Portrait of Pavlos Melas, c.1905
Georgios Iakovidis, first Director of the National Gallery and Director of the School of Fine Arts, was established by his multi-faceted oeuvre as one of the leading figures in modern Greek art in the late nineteenth and early twentieth century. From his early years at the Athens School of Fine Arts he pursued a course of constant quests and exploratory thinking. In assimilating the principles of painting into which he was initiated by his teacher in Athens Nikiphoros Lytras, he fruitfully absorbed the various trends which had taken shape at the Munich Academy when he arrived there in 1878, trends which ranged between realism and idealism. From the purely genre painting subjects of the years of his apprenticeship in Athens, he moved on initially to depictions of mythological subjects - in which the character of the school of Von Piloty dominated - before arriving at the painting which is characteristic of him, with scenes from children's and family life.
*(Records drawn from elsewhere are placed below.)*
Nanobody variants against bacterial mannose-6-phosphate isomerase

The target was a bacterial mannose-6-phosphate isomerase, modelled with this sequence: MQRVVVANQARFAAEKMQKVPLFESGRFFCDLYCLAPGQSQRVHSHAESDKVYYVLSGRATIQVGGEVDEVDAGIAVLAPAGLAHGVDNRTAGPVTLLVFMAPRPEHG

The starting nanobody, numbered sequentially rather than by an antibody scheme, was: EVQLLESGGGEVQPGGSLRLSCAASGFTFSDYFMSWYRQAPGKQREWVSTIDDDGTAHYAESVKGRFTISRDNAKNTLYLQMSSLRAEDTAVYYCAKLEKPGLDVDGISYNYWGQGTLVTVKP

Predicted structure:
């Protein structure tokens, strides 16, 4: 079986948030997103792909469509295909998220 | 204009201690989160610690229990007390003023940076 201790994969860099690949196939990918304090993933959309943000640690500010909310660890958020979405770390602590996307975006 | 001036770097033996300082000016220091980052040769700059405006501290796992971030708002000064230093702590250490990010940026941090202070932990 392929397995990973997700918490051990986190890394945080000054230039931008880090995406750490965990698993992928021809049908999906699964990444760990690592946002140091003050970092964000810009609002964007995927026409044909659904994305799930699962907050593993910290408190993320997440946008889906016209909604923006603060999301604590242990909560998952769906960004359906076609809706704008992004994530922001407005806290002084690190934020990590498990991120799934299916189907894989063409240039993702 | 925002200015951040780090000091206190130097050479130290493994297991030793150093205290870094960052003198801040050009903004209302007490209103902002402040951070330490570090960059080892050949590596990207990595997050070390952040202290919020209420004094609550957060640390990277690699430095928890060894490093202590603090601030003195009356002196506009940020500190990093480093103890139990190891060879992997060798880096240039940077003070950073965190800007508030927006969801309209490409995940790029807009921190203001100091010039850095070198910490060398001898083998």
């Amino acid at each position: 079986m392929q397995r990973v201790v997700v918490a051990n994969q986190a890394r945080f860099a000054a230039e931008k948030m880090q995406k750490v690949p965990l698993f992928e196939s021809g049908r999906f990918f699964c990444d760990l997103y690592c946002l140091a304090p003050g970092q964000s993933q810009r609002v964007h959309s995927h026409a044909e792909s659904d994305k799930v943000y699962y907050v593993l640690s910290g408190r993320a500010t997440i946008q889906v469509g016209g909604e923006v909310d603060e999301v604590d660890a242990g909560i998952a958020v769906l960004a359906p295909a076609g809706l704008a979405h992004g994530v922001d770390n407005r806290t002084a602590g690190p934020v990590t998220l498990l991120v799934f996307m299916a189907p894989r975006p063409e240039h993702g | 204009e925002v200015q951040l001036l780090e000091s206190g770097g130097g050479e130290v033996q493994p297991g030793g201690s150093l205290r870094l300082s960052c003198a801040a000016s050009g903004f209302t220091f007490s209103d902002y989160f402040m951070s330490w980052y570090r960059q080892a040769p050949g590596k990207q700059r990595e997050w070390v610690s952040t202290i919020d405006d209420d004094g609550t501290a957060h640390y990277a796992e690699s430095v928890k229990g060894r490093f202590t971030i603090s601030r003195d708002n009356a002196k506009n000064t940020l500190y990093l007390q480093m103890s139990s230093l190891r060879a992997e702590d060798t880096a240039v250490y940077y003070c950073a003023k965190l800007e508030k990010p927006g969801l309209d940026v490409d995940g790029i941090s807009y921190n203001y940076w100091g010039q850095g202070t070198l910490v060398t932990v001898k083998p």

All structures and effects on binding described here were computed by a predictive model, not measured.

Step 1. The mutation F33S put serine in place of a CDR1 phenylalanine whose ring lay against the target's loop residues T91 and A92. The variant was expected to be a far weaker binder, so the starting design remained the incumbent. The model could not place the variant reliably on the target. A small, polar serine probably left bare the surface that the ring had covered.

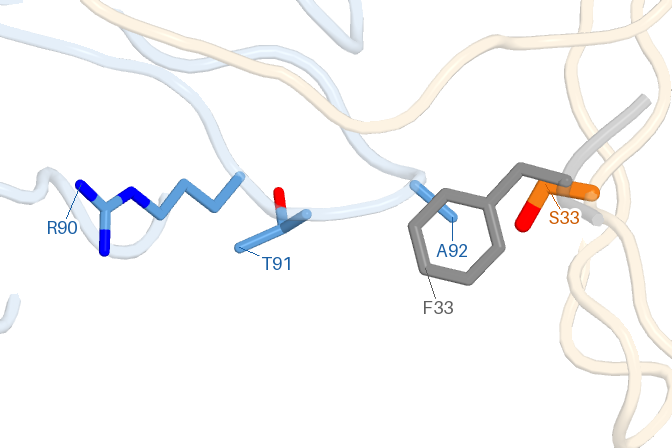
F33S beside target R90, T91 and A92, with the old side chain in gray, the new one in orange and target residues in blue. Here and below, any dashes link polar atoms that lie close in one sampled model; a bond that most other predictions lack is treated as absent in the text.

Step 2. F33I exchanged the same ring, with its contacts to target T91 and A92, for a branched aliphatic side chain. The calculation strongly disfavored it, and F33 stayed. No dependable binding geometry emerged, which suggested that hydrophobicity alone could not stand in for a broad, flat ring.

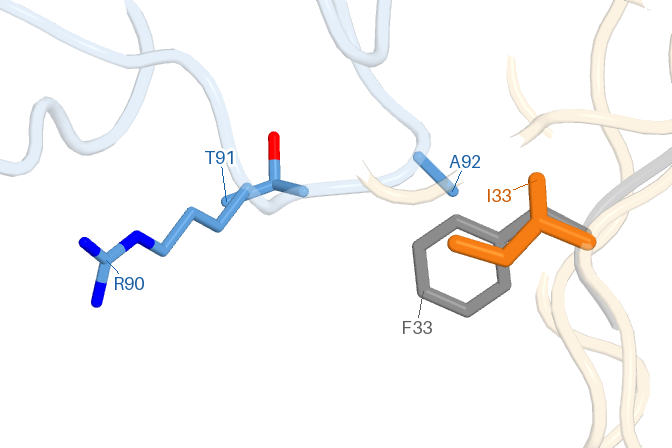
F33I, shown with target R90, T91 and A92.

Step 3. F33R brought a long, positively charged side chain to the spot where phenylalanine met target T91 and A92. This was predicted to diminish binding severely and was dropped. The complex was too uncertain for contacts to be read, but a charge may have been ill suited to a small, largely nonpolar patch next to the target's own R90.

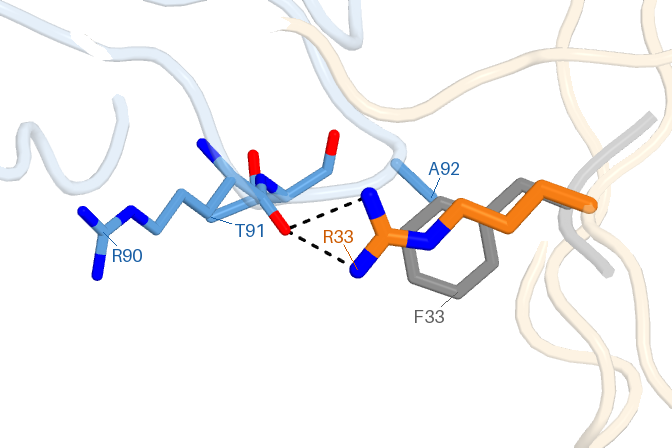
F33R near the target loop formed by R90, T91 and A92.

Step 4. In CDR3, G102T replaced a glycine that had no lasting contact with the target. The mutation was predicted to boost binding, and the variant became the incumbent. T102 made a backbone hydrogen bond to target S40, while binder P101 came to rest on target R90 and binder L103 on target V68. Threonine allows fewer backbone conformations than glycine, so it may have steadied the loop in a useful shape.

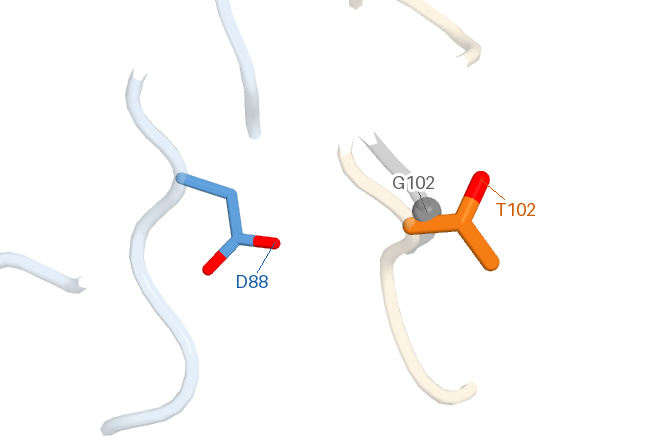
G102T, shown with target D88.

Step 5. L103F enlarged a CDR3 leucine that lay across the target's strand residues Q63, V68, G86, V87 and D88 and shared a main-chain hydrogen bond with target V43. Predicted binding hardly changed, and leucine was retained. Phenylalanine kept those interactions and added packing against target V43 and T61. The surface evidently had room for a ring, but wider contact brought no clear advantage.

The Portrait of Pavlos Melas is one of the portraits of the hero of the Macedonian Struggle painted by Iakovidis. Melas is shown in the uniform of a Greek officer, leaning on his sword, and with an unyielding manner. His facial expression shows resolution and faith in the struggle which he has undertaken, and in which he sacrificed his life. His stance denotes nobility and lofty ideals, while his whole appearance is rendered with the greatest possible idealisation.